A photo-exhibition on the Dalai Lama and his people focusses on the Tibetan community in exile. Sudipta Basu reports.

The NCPA in Mumbai is hosting an exhibition of photographs and a series of film shows on Tibet and Tibetan community in exile in India and Nepal this week. 'Free Spirit' is UK-based photographer Diane Barker's homage to Dalai Lama and his counrtymen who are working towards rebuilding their lives to preserve their lives to preserve their distinctive culture and lifestyle, and have become the largest and most successful refugee community the world over.

The need to photograph the Dalai Lama and his follower grew within Baker when she came upon his autobiography, My Land And My People. 'My heart seemed to explode within me.
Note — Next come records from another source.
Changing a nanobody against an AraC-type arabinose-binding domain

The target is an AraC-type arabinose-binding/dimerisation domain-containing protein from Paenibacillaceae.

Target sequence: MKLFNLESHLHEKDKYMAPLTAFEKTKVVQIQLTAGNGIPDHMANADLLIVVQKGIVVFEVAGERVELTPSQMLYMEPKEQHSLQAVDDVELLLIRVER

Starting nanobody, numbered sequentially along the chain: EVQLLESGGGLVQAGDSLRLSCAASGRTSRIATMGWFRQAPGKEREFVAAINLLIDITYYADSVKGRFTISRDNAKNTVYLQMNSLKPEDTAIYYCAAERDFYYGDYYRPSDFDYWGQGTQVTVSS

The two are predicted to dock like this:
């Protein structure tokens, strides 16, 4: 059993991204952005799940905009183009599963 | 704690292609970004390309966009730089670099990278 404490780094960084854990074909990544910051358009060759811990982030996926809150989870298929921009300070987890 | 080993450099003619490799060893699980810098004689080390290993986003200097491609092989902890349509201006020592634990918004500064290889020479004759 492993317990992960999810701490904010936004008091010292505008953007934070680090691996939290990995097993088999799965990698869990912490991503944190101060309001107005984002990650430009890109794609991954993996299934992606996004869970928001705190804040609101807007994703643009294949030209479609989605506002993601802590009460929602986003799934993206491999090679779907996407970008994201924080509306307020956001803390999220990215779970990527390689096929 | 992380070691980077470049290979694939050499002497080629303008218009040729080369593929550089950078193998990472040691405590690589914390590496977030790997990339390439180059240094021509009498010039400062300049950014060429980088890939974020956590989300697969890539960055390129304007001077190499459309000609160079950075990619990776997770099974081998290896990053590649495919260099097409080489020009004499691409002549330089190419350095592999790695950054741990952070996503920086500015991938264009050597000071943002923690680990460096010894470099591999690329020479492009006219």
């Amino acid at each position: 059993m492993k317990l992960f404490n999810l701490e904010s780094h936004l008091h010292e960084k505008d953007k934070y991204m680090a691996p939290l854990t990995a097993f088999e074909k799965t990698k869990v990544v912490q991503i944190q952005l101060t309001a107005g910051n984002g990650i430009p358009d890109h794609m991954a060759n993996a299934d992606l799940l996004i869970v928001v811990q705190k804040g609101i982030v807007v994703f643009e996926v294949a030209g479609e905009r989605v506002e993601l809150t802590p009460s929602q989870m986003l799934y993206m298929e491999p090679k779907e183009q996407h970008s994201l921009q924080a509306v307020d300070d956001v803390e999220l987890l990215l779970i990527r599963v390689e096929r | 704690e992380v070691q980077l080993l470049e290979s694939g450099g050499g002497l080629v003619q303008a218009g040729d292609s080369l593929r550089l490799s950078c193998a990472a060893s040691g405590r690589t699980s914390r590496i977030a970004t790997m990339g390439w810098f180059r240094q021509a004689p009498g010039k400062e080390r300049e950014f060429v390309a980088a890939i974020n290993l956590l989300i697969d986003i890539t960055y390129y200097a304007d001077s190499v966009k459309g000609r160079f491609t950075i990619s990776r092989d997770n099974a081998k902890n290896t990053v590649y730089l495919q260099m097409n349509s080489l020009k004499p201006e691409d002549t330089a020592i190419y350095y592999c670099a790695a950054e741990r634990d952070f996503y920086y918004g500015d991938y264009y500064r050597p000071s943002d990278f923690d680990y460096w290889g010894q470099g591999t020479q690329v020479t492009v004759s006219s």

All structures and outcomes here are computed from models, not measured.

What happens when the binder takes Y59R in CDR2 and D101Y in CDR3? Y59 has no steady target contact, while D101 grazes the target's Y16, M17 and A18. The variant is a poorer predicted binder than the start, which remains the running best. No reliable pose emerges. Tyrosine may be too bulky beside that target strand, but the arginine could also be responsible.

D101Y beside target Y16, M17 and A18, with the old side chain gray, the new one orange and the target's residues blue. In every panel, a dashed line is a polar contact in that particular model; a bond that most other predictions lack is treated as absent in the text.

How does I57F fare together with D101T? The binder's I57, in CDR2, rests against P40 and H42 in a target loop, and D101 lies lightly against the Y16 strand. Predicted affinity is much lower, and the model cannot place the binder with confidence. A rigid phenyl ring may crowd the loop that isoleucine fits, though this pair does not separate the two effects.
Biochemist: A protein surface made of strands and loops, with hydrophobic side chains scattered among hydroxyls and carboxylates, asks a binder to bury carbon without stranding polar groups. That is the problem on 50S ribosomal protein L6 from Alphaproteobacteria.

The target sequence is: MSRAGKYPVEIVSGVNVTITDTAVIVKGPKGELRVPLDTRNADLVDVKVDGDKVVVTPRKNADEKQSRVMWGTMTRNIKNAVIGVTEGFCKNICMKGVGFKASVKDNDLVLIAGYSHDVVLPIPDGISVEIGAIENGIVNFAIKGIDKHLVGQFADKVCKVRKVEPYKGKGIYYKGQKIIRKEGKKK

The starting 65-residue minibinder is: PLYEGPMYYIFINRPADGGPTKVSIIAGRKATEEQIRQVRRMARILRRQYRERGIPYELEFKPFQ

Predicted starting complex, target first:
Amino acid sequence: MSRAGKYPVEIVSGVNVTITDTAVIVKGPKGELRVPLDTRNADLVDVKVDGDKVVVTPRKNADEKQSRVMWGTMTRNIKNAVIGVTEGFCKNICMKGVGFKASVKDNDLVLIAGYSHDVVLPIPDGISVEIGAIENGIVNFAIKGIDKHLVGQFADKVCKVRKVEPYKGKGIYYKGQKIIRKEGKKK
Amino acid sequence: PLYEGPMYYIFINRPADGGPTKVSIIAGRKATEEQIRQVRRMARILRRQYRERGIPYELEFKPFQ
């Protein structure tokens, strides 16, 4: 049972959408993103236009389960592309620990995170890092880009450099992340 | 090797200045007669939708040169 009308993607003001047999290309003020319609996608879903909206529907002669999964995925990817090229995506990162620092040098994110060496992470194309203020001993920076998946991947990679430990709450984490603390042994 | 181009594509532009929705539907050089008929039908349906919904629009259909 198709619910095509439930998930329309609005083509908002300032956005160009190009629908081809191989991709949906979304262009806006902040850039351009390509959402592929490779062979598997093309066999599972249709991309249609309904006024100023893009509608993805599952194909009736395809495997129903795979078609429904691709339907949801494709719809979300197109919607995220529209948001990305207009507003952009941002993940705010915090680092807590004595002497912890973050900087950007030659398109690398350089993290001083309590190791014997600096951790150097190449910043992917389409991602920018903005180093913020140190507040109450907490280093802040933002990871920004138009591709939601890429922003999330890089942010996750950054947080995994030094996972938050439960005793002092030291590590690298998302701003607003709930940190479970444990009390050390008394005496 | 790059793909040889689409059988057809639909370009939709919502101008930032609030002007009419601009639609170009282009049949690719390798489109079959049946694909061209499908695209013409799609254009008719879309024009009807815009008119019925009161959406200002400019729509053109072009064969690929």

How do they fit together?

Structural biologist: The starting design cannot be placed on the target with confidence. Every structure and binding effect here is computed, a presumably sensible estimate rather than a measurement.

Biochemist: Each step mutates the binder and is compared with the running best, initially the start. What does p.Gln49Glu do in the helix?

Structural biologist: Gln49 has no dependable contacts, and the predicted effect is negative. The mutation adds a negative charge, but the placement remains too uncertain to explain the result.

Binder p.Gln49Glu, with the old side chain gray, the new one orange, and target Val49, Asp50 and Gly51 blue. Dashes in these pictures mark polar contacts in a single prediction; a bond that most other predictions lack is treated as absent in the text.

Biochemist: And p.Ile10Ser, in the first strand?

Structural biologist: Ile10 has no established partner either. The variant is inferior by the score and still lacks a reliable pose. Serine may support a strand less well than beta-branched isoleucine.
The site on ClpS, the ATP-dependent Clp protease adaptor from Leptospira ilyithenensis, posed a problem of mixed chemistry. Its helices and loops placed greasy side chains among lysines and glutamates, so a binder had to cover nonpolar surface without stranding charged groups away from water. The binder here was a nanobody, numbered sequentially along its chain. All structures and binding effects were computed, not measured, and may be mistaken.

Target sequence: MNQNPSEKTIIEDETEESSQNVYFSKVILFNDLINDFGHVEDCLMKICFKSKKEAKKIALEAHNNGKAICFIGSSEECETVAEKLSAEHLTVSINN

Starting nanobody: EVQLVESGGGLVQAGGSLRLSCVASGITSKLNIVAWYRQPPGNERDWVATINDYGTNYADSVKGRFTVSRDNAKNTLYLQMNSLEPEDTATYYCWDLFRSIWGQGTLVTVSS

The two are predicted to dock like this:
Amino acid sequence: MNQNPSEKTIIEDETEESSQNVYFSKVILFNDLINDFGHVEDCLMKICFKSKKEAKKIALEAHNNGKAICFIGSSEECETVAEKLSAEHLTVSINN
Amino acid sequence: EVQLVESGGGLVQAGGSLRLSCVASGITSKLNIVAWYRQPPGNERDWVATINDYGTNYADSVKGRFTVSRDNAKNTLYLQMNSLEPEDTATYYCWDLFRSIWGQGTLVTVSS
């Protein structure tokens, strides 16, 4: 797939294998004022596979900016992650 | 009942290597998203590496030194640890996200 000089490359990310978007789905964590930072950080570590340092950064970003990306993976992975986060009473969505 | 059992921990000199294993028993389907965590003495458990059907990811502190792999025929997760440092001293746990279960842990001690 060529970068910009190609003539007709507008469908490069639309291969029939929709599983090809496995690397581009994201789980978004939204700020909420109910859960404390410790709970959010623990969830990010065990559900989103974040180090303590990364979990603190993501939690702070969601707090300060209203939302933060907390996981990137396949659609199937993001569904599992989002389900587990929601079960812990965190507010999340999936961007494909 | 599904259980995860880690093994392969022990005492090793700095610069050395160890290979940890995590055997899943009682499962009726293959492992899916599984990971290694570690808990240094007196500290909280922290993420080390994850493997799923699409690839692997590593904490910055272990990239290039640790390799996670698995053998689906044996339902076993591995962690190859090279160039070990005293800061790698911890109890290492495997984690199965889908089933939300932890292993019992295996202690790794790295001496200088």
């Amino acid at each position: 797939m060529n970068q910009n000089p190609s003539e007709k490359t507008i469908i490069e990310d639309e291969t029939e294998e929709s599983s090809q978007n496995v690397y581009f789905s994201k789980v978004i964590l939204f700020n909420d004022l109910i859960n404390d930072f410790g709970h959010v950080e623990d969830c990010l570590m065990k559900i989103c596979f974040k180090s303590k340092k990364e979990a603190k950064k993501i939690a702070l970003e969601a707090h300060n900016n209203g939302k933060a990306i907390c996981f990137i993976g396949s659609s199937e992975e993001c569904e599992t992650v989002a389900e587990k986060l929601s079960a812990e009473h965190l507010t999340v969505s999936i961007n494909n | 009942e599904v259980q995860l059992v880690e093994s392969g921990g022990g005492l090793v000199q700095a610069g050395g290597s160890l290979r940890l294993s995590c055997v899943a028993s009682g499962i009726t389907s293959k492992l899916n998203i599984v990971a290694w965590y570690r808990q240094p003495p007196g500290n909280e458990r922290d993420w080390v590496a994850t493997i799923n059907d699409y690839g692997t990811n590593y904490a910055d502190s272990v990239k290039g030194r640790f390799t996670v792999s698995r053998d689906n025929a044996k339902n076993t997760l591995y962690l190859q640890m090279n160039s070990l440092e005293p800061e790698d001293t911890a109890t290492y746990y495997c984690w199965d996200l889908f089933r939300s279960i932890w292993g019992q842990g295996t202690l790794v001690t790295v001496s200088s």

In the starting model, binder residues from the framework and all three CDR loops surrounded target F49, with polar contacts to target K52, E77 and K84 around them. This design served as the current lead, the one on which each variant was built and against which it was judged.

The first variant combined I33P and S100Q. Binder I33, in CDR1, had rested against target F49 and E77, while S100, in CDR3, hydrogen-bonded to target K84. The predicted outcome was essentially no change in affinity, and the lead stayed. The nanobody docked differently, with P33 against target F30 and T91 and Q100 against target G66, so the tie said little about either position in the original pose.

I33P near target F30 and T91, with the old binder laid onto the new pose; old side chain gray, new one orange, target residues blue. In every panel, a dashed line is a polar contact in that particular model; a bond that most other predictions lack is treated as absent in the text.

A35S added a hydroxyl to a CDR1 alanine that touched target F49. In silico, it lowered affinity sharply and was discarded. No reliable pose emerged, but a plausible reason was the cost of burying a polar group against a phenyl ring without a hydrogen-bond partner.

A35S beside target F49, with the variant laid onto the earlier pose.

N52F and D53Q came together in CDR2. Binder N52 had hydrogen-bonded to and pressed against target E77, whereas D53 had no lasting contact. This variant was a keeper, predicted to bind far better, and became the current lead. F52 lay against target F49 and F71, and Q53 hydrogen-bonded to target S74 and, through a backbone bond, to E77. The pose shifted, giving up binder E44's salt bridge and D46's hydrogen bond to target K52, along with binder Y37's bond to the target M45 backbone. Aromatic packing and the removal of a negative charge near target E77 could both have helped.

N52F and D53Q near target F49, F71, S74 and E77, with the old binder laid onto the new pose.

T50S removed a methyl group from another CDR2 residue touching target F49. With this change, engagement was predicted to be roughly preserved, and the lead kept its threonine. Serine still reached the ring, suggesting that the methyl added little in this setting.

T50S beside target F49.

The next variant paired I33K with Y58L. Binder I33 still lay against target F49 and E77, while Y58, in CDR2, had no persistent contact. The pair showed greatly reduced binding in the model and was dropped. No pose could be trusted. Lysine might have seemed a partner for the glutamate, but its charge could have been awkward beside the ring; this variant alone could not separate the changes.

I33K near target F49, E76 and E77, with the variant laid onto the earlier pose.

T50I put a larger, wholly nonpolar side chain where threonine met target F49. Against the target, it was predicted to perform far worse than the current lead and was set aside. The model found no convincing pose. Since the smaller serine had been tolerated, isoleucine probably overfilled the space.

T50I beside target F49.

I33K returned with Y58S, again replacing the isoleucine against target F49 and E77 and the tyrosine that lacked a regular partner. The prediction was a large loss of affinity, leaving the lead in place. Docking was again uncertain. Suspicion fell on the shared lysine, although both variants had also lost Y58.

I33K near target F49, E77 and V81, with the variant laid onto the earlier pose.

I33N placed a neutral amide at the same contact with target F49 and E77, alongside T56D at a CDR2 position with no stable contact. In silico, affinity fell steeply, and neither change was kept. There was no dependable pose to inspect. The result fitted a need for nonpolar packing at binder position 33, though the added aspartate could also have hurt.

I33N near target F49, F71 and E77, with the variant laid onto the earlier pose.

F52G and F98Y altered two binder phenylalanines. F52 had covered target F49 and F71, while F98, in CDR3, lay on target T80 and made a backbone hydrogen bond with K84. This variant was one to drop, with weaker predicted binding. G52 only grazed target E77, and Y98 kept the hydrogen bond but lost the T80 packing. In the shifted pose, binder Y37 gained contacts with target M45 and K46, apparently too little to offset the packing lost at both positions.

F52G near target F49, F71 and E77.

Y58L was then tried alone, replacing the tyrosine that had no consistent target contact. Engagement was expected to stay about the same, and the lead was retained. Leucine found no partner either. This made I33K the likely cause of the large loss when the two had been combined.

Reading him was a spiritual experience. I knew I had to meet him,' says Barker. Her prayers were answered in a year's time when she was commissioned by Tibet Images, a photo library in London, to shoot pictures of the Dalai Lama and his people for a book titled The World Of Dalai Lama.

'Photographing him, and his people was like a meditation. When I photographed them, I simply looked. My mind switched off, and gradually, I found myself getting more and more fascinated,' she says. Barker's exhibit ranges from photograph of a young reincarnated lama looking after a wounded pigeon, to prayer offerings at Dharamsala, ruddy-faced young nuns, to amateur Tibetan Opera performers to the newly arrived Tibetan refugees and their political sloganeering.

A landscape painter for 13 years, Barker turned to photography because she found that the medium of watercolour painting was making her more and more introverted. 'With the camera I have overcome my shyness. After all, with the instrument you always find yourself jostling with people,' says Barker.

After the exhibit, she is ready to do more on Tibet, but this time she is keen on photographing the people of Tibet in Tibet, rather than those in exile. The other life that interests her is the one of Tibetan nomads, 'simply for the sheer hardships that the people face'.

To complement the exhibition, Friends of Tibet (INDIA), an Indo-Tibet friendship organisation, has brought a festival of Tibetan films to the city. These include Kundun, a Martin Scorsese film on the true story of the Dalai Lama and his daring struggle to lead his people at the time of intense social upheavel. Tibet in India and The Knowledge Of Healing are a couple of documentary films.

The first was shot during the inauguration of the new main monastery of the Drikung Kargu School of Tibetan Buddhism near Derah Dun. The film shows some rare lama dances historical footage that contextualises the Tibetan situation in exile. The other documentary deals with Tibetan medicine and its holistic approach.

Seven Years In Tibet, a feature film, is based on the book by Heinrich Harrer, featuring Brad Pitt in the lead role. It traces the adventurous escape of a prisoner of war from a POW camp in India, his arduous journey into Tibet and his subsequent friendship with the young Dalai Lama.